(Data records)
=====
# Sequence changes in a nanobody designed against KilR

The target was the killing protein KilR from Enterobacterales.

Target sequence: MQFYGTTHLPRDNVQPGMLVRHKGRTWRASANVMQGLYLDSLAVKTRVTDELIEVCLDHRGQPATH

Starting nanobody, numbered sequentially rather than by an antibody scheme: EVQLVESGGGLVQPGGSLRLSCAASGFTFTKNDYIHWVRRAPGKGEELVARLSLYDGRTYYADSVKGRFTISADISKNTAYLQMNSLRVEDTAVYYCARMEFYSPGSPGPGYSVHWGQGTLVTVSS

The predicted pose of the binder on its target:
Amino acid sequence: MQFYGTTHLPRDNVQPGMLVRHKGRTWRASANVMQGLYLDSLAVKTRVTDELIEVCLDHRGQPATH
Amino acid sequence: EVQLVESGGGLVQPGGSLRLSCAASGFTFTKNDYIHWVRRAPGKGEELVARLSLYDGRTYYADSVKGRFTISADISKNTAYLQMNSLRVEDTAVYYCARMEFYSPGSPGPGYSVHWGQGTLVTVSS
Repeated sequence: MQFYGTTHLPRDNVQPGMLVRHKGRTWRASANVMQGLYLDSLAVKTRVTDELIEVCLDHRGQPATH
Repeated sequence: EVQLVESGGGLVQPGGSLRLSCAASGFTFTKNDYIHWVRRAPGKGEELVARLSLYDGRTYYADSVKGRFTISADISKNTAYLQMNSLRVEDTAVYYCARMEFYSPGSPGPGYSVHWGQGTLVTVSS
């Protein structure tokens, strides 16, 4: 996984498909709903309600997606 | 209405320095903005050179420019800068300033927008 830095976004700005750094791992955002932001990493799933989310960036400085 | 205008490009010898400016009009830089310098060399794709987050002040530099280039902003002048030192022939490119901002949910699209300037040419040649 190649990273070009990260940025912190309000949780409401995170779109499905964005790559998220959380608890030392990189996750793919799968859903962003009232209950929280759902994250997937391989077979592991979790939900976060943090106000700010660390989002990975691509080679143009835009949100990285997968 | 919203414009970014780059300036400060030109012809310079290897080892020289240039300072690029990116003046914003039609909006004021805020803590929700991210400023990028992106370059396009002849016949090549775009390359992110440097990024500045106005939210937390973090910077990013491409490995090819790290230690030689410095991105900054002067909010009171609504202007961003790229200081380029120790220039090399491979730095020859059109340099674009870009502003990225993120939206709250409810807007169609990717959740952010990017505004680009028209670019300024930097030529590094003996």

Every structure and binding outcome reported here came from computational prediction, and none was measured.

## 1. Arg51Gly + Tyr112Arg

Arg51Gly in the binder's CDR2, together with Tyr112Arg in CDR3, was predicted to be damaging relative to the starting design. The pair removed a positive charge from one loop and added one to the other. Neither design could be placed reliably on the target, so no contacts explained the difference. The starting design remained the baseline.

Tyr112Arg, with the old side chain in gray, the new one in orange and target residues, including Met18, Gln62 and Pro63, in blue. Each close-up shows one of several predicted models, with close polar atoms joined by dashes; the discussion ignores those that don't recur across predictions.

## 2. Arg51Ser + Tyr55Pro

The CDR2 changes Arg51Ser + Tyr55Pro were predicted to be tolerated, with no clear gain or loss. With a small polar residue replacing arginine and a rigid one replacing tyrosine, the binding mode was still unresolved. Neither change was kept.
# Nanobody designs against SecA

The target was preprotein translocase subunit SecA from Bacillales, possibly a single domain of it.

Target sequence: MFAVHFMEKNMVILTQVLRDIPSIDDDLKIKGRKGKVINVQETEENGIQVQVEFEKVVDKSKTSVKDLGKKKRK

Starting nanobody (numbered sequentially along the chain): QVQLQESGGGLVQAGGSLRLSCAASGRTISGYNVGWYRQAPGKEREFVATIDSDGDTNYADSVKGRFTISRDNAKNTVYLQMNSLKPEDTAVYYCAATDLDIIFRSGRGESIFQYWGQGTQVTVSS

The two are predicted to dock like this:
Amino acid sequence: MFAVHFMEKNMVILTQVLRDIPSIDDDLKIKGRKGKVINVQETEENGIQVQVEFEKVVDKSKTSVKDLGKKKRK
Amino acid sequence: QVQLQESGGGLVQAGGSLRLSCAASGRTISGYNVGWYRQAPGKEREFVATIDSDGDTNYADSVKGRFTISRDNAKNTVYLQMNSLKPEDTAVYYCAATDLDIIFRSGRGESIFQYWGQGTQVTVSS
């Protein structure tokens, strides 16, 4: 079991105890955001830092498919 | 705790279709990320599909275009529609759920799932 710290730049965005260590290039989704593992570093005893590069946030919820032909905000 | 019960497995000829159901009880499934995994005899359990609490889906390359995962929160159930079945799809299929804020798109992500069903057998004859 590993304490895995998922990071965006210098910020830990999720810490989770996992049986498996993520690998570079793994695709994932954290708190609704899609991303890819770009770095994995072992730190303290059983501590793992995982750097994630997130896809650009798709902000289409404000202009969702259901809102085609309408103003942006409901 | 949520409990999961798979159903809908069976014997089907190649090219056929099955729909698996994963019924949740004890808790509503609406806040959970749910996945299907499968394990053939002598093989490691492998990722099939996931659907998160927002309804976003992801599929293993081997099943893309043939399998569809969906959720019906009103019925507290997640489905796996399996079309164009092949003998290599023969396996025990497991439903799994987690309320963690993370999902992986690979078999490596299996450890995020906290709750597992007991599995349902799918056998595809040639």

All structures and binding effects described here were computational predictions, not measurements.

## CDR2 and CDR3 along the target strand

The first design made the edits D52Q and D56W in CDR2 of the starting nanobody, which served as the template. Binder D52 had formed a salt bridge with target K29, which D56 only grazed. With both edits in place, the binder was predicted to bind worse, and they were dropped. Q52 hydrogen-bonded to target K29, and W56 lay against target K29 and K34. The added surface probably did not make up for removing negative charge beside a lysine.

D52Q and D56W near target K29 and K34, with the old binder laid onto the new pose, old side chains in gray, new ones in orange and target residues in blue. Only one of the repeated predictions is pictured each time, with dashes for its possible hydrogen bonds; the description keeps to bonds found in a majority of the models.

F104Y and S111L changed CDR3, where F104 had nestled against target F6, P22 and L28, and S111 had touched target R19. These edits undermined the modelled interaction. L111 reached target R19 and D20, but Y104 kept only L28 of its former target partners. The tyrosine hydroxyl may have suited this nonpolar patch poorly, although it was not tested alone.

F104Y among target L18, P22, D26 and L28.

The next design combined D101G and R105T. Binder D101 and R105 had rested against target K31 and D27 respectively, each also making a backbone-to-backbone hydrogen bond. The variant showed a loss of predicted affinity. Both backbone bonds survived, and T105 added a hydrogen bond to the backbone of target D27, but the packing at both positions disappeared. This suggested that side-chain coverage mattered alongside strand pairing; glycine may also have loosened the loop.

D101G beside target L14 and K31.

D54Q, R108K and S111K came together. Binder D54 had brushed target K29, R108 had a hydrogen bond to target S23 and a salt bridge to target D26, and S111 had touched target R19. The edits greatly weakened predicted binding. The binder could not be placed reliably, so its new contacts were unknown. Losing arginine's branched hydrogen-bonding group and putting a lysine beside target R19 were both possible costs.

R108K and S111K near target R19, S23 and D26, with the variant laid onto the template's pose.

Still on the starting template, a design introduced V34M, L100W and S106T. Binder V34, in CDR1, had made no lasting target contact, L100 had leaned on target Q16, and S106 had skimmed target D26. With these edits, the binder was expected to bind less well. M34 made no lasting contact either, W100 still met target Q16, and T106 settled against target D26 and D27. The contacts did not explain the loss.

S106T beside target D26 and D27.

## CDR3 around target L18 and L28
=====
Reproduce every entry above exactly as it was written.

# Sequence changes in a nanobody designed against KilR

The target was the killing protein KilR from Enterobacterales.

Target sequence: MQFYGTTHLPRDNVQPGMLVRHKGRTWRASANVMQGLYLDSLAVKTRVTDELIEVCLDHRGQPATH

Starting nanobody, numbered sequentially rather than by an antibody scheme: EVQLVESGGGLVQPGGSLRLSCAASGFTFTKNDYIHWVRRAPGKGEELVARLSLYDGRTYYADSVKGRFTISADISKNTAYLQMNSLRVEDTAVYYCARMEFYSPGSPGPGYSVHWGQGTLVTVSS

The predicted pose of the binder on its target:
Amino acid sequence: MQFYGTTHLPRDNVQPGMLVRHKGRTWRASANVMQGLYLDSLAVKTRVTDELIEVCLDHRGQPATH
Amino acid sequence: EVQLVESGGGLVQPGGSLRLSCAASGFTFTKNDYIHWVRRAPGKGEELVARLSLYDGRTYYADSVKGRFTISADISKNTAYLQMNSLRVEDTAVYYCARMEFYSPGSPGPGYSVHWGQGTLVTVSS
Repeated sequence: MQFYGTTHLPRDNVQPGMLVRHKGRTWRASANVMQGLYLDSLAVKTRVTDELIEVCLDHRGQPATH
Repeated sequence: EVQLVESGGGLVQPGGSLRLSCAASGFTFTKNDYIHWVRRAPGKGEELVARLSLYDGRTYYADSVKGRFTISADISKNTAYLQMNSLRVEDTAVYYCARMEFYSPGSPGPGYSVHWGQGTLVTVSS
């Protein structure tokens, strides 16, 4: 996984498909709903309600997606 | 209405320095903005050179420019800068300033927008 830095976004700005750094791992955002932001990493799933989310960036400085 | 205008490009010898400016009009830089310098060399794709987050002040530099280039902003002048030192022939490119901002949910699209300037040419040649 190649990273070009990260940025912190309000949780409401995170779109499905964005790559998220959380608890030392990189996750793919799968859903962003009232209950929280759902994250997937391989077979592991979790939900976060943090106000700010660390989002990975691509080679143009835009949100990285997968 | 919203414009970014780059300036400060030109012809310079290897080892020289240039300072690029990116003046914003039609909006004021805020803590929700991210400023990028992106370059396009002849016949090549775009390359992110440097990024500045106005939210937390973090910077990013491409490995090819790290230690030689410095991105900054002067909010009171609504202007961003790229200081380029120790220039090399491979730095020859059109340099674009870009502003990225993120939206709250409810807007169609990717959740952010990017505004680009028209670019300024930097030529590094003996």

Every structure and binding outcome reported here came from computational prediction, and none was measured.

## 1. Arg51Gly + Tyr112Arg

Arg51Gly in the binder's CDR2, together with Tyr112Arg in CDR3, was predicted to be damaging relative to the starting design. The pair removed a positive charge from one loop and added one to the other. Neither design could be placed reliably on the target, so no contacts explained the difference. The starting design remained the baseline.

Tyr112Arg, with the old side chain in gray, the new one in orange and target residues, including Met18, Gln62 and Pro63, in blue. Each close-up shows one of several predicted models, with close polar atoms joined by dashes; the discussion ignores those that don't recur across predictions.

## 2. Arg51Ser + Tyr55Pro

The CDR2 changes Arg51Ser + Tyr55Pro were predicted to be tolerated, with no clear gain or loss. With a small polar residue replacing arginine and a rigid one replacing tyrosine, the binding mode was still unresolved. Neither change was kept.
# Nanobody designs against SecA

The target was preprotein translocase subunit SecA from Bacillales, possibly a single domain of it.

Target sequence: MFAVHFMEKNMVILTQVLRDIPSIDDDLKIKGRKGKVINVQETEENGIQVQVEFEKVVDKSKTSVKDLGKKKRK

Starting nanobody (numbered sequentially along the chain): QVQLQESGGGLVQAGGSLRLSCAASGRTISGYNVGWYRQAPGKEREFVATIDSDGDTNYADSVKGRFTISRDNAKNTVYLQMNSLKPEDTAVYYCAATDLDIIFRSGRGESIFQYWGQGTQVTVSS

The two are predicted to dock like this:
Amino acid sequence: MFAVHFMEKNMVILTQVLRDIPSIDDDLKIKGRKGKVINVQETEENGIQVQVEFEKVVDKSKTSVKDLGKKKRK
Amino acid sequence: QVQLQESGGGLVQAGGSLRLSCAASGRTISGYNVGWYRQAPGKEREFVATIDSDGDTNYADSVKGRFTISRDNAKNTVYLQMNSLKPEDTAVYYCAATDLDIIFRSGRGESIFQYWGQGTQVTVSS
């Protein structure tokens, strides 16, 4: 079991105890955001830092498919 | 705790279709990320599909275009529609759920799932 710290730049965005260590290039989704593992570093005893590069946030919820032909905000 | 019960497995000829159901009880499934995994005899359990609490889906390359995962929160159930079945799809299929804020798109992500069903057998004859 590993304490895995998922990071965006210098910020830990999720810490989770996992049986498996993520690998570079793994695709994932954290708190609704899609991303890819770009770095994995072992730190303290059983501590793992995982750097994630997130896809650009798709902000289409404000202009969702259901809102085609309408103003942006409901 | 949520409990999961798979159903809908069976014997089907190649090219056929099955729909698996994963019924949740004890808790509503609406806040959970749910996945299907499968394990053939002598093989490691492998990722099939996931659907998160927002309804976003992801599929293993081997099943893309043939399998569809969906959720019906009103019925507290997640489905796996399996079309164009092949003998290599023969396996025990497991439903799994987690309320963690993370999902992986690979078999490596299996450890995020906290709750597992007991599995349902799918056998595809040639």

All structures and binding effects described here were computational predictions, not measurements.

## CDR2 and CDR3 along the target strand

The first design made the edits D52Q and D56W in CDR2 of the starting nanobody, which served as the template. Binder D52 had formed a salt bridge with target K29, which D56 only grazed. With both edits in place, the binder was predicted to bind worse, and they were dropped. Q52 hydrogen-bonded to target K29, and W56 lay against target K29 and K34. The added surface probably did not make up for removing negative charge beside a lysine.

D52Q and D56W near target K29 and K34, with the old binder laid onto the new pose, old side chains in gray, new ones in orange and target residues in blue. Only one of the repeated predictions is pictured each time, with dashes for its possible hydrogen bonds; the description keeps to bonds found in a majority of the models.

F104Y and S111L changed CDR3, where F104 had nestled against target F6, P22 and L28, and S111 had touched target R19. These edits undermined the modelled interaction. L111 reached target R19 and D20, but Y104 kept only L28 of its former target partners. The tyrosine hydroxyl may have suited this nonpolar patch poorly, although it was not tested alone.

F104Y among target L18, P22, D26 and L28.

The next design combined D101G and R105T. Binder D101 and R105 had rested against target K31 and D27 respectively, each also making a backbone-to-backbone hydrogen bond. The variant showed a loss of predicted affinity. Both backbone bonds survived, and T105 added a hydrogen bond to the backbone of target D27, but the packing at both positions disappeared. This suggested that side-chain coverage mattered alongside strand pairing; glycine may also have loosened the loop.

D101G beside target L14 and K31.

D54Q, R108K and S111K came together. Binder D54 had brushed target K29, R108 had a hydrogen bond to target S23 and a salt bridge to target D26, and S111 had touched target R19. The edits greatly weakened predicted binding. The binder could not be placed reliably, so its new contacts were unknown. Losing arginine's branched hydrogen-bonding group and putting a lysine beside target R19 were both possible costs.

R108K and S111K near target R19, S23 and D26, with the variant laid onto the template's pose.

Still on the starting template, a design introduced V34M, L100W and S106T. Binder V34, in CDR1, had made no lasting target contact, L100 had leaned on target Q16, and S106 had skimmed target D26. With these edits, the binder was expected to bind less well. M34 made no lasting contact either, W100 still met target Q16, and T106 settled against target D26 and D27. The contacts did not explain the loss.

S106T beside target D26 and D27.

## CDR3 around target L18 and L28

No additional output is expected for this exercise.